Streiten sich die ‚Linken‘ mit den ‚Rechten‘ – weil die ‚Rechten‘ die faschistischen Handlanger des Kapitals sind oder die ‚Linken‘ die Handlanger des gleichmacherischen Globalismus -, dann inszeniert der ‚Neoliberalismus‘ beide als Extremisten und sich selbst als Lösung.

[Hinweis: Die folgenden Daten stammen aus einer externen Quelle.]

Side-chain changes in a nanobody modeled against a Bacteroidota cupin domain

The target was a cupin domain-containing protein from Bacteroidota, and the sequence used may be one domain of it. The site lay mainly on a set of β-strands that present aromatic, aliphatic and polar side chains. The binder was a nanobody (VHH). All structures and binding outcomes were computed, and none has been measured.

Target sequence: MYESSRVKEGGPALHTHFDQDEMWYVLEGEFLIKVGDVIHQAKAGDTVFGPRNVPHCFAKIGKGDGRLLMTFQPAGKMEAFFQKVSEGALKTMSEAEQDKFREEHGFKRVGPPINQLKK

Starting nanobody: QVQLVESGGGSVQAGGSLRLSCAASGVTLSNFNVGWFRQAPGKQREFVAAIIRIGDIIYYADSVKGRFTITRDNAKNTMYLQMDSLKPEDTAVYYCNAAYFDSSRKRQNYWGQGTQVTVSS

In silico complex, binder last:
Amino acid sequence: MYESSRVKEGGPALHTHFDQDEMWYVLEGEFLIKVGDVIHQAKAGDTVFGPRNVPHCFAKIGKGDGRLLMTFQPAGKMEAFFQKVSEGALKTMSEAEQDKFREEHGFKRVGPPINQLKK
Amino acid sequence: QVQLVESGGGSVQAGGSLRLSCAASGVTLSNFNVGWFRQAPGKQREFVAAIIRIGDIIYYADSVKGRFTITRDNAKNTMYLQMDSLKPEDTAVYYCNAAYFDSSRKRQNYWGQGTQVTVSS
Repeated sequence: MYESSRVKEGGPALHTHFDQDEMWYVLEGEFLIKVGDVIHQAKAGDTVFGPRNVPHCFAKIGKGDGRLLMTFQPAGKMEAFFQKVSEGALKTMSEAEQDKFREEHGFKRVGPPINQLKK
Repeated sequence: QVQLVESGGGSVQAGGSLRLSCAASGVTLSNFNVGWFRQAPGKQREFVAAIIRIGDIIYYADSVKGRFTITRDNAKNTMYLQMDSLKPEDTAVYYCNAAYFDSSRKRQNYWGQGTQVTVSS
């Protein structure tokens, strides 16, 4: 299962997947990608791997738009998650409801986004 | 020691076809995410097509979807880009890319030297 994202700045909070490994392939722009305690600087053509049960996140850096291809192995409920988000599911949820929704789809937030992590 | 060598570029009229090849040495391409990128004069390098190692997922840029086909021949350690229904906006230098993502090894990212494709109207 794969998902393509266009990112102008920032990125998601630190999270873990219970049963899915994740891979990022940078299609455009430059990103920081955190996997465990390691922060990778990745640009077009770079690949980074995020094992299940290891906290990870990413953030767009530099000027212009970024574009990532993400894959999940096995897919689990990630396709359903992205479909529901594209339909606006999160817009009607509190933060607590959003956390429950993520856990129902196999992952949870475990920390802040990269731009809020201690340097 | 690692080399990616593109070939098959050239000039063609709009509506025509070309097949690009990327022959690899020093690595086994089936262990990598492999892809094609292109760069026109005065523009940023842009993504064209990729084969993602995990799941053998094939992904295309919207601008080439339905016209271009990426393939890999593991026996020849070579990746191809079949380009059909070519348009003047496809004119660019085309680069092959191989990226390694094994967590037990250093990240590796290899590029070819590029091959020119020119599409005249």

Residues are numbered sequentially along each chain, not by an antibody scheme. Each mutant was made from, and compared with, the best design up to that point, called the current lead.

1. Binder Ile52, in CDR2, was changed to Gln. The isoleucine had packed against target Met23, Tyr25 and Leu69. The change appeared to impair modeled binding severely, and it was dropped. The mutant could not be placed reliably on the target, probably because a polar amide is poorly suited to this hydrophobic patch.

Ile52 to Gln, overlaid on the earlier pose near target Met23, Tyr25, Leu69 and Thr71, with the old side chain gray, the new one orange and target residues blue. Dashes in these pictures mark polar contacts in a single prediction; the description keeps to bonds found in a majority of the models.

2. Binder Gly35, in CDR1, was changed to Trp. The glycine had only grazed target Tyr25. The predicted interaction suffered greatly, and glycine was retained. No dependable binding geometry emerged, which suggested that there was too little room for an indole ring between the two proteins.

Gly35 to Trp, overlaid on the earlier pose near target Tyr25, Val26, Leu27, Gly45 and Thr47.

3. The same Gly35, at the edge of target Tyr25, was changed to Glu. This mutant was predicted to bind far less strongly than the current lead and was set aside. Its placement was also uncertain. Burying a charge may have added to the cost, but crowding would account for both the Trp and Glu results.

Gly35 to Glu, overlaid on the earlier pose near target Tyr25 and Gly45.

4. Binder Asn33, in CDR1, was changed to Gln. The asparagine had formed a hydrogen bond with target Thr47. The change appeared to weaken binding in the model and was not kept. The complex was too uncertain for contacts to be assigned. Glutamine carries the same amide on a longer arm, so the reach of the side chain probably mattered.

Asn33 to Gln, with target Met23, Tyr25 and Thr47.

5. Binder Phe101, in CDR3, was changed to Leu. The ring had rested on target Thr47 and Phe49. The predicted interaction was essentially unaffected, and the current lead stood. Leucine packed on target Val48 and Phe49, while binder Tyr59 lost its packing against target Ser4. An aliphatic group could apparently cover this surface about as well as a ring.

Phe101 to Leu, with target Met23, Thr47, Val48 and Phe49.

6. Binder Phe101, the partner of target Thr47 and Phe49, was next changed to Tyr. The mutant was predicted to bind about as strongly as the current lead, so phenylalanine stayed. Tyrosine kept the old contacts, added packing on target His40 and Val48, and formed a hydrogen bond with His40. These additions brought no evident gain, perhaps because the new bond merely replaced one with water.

Verbinden sich beide zu einer ‚Querfront‘, dann sorgen die Dogmatismen beider Lager regelmäßig dafür, dass die Gegnerbeschreibung durch sie bestimmt wird. Gesucht und gefunden wird der kleinste gemeinsame Nenner: Weil die kritische Analyse der Dialektik zwischen ideologischer Utopie und realer politischer Ökonomie jeweils die eigenen Setzungen bzw. Widersprüche betreffen würde – die ‚Linke‘ müsste ein nicht-moralistisches und konsistentes Bild von ‚Freiheit‘ entwerfen; die ‚Rechte‘ müsste ihren Grundwiderspruch einsehen und in einen konsistenten Konservativismus auflösen; beide müssten diese konsistenten Figuren miteinander verbinden -, bleibt beiden nur der Sprung zu Komplexität reduzierenden Narrativen (Verschwörungstheorien) und Kompensationsstrategien (dogmatische Projektion in Fremde bzw. ideologische Gegner).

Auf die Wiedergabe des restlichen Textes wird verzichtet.